In the current case, haloperidol may have contributed to the patient’s cardiac arrest. Haloperidol can abnormally prolong corrected QT (QTc) interval, potentially leading to torsade de pointes, a life-threatening arrhythmia [11]. The combination of N-ethylpentylone with a relatively high dose of haloperidol may have augmented the cardiac effects of haloperiodol. We do not have a documented heart rhythm during the event because our patient regained return of spontaneous circulation in 3 minutes. However, cardiac arrest as a result of haloperidol is unlikely in this patient because QTc was not prolonged on initial electrocardiogram. His clinical outcome may have been a result of extreme sympathetic activity resulting in vasoconstriction and hypoperfusion [12], or it may have been due to direct cell drug toxicity. This question has not been well studied.

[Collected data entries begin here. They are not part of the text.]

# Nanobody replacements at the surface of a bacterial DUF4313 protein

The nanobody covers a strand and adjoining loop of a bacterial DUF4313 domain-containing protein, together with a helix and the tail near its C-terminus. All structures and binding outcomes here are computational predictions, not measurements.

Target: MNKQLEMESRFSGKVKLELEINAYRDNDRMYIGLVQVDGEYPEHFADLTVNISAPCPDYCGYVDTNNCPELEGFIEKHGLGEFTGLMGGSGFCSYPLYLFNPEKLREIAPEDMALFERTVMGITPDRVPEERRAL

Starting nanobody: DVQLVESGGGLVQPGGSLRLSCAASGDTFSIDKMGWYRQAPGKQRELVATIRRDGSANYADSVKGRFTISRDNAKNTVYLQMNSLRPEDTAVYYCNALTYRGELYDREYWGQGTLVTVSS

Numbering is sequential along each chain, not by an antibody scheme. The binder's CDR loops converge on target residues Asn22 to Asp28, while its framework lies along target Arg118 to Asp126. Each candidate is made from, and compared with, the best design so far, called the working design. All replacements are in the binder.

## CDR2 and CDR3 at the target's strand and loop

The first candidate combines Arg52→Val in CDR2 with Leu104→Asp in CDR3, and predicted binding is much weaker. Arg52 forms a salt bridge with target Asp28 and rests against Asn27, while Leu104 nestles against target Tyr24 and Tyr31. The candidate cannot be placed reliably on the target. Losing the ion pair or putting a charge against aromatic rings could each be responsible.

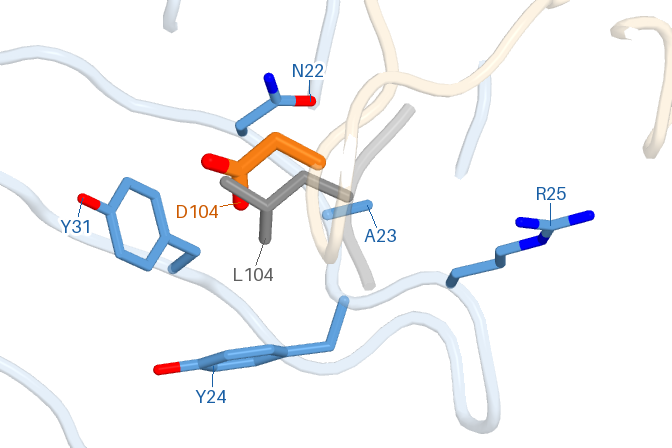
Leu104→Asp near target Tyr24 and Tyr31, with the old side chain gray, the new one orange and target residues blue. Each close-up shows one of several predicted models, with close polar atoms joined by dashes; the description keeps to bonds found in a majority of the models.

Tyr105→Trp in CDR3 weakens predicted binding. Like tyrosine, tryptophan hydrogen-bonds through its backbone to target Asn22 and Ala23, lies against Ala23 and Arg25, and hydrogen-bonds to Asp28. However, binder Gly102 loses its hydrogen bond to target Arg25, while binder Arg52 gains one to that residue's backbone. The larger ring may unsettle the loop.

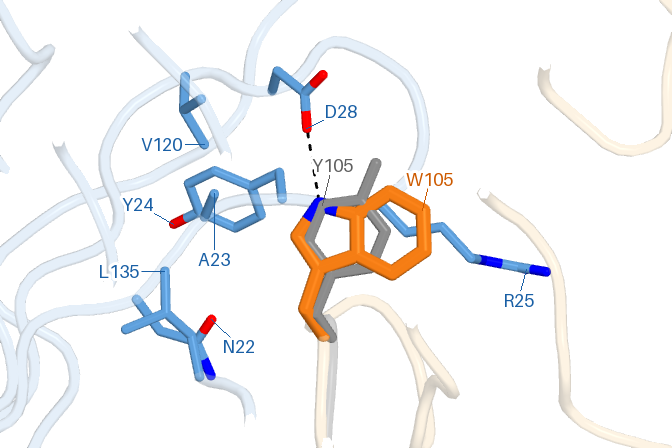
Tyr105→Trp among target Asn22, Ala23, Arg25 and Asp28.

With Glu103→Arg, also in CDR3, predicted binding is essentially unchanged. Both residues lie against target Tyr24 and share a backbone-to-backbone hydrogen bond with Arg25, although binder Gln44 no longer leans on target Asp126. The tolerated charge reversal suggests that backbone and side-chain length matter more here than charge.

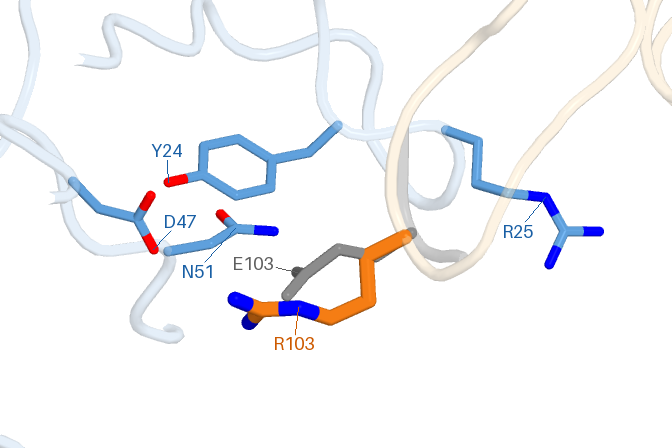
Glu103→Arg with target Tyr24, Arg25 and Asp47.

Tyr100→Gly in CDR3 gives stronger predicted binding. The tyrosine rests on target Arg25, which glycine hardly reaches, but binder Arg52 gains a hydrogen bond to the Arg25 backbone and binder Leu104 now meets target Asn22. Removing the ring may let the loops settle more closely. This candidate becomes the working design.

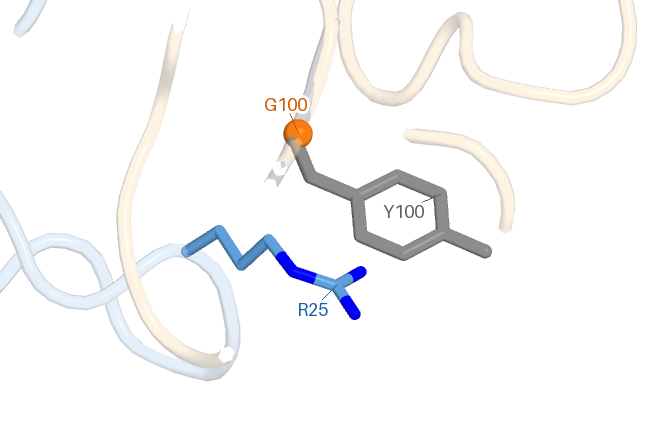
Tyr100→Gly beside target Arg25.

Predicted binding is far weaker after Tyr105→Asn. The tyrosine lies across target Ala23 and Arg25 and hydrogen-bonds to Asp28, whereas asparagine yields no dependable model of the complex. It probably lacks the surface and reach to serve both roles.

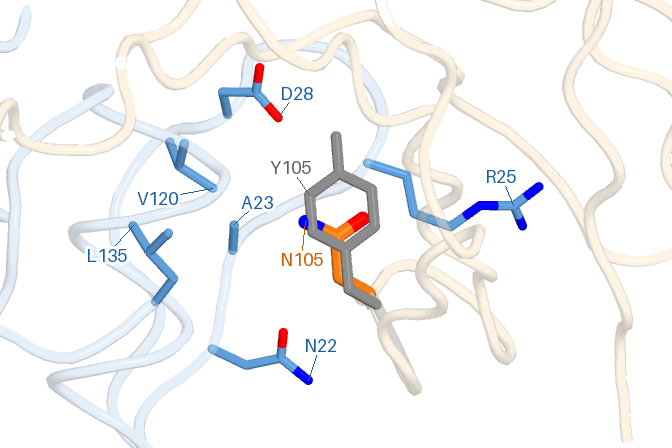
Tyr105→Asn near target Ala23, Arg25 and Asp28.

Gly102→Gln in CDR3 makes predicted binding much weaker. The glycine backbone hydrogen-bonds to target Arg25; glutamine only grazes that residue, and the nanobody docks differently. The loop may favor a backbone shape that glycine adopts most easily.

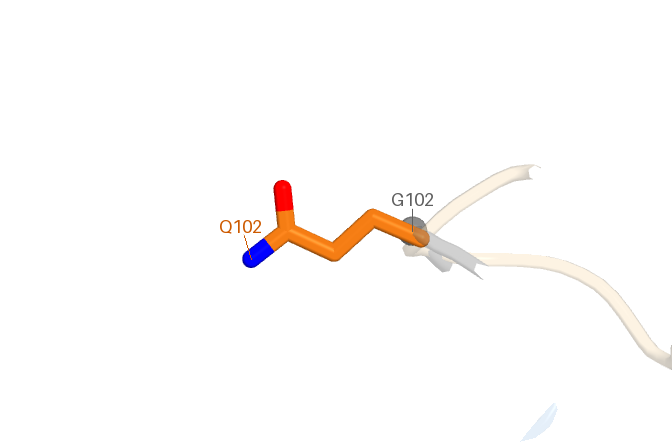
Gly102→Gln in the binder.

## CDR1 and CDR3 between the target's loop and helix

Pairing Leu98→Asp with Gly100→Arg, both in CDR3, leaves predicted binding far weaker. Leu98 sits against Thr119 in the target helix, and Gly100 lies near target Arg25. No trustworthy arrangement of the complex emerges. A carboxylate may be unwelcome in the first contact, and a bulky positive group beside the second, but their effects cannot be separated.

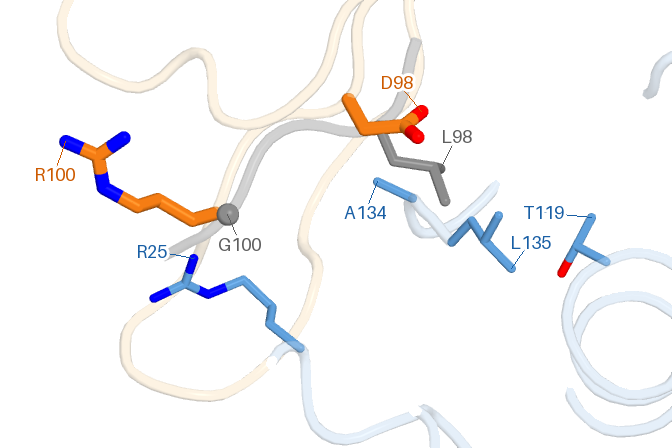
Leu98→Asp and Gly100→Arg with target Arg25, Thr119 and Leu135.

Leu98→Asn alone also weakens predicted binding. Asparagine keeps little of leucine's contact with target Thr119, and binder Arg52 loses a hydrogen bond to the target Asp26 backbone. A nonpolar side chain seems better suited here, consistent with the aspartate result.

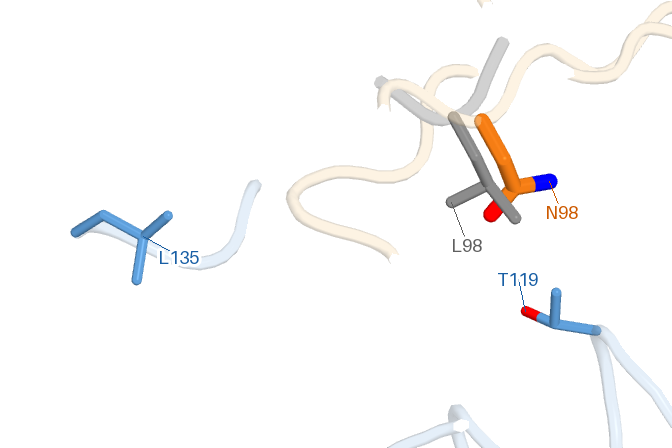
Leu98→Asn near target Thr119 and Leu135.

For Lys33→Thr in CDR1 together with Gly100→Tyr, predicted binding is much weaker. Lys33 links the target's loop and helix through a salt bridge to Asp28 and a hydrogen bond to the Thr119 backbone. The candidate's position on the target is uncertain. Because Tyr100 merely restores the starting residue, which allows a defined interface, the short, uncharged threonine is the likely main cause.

Clinicians should be aware of this drug and should recognize signs and symptoms of intoxication with N-ethylpentylone, including behavioral effects, tachycardia, acidosis, rhabdomyolysis, and multi-organ failure. Guidelines for clinical management are not yet available. Therefore, supportive measures with intravenous fluids, bicarbonate, and mechanical ventilation should be considered standard treatment for cathinone drug intoxication. The role of early renal replacement therapy to improve outcomes has not been studied. However, N-ethylpentylone is a small water-soluble molecule [2] and theoretically can be removed by renal replacement therapy. This therapy is worth consideration if there is a high clinical suspicion for intoxication with synthetic drugs.

There has been only one report of fatal intoxication with N-ethylpentylone [8]. In contrast to that patient, our patient did not have any other comorbidities or confounding illness that may have contributed to his death. His unfortunate clinical outcome seems to have resulted exclusively from drug intoxication with N-ethylpentylone.

N-ethylpentylone is a new synthetic cathinone that is a serious health concern due to its ease of availability, psychological effects, and potential for addiction. The rapid spread of synthetic cathinones [13-16] and their unpredictable effects, warrants consideration for clinical research to understand the pharmacology and to develop effective treatment to prevent death.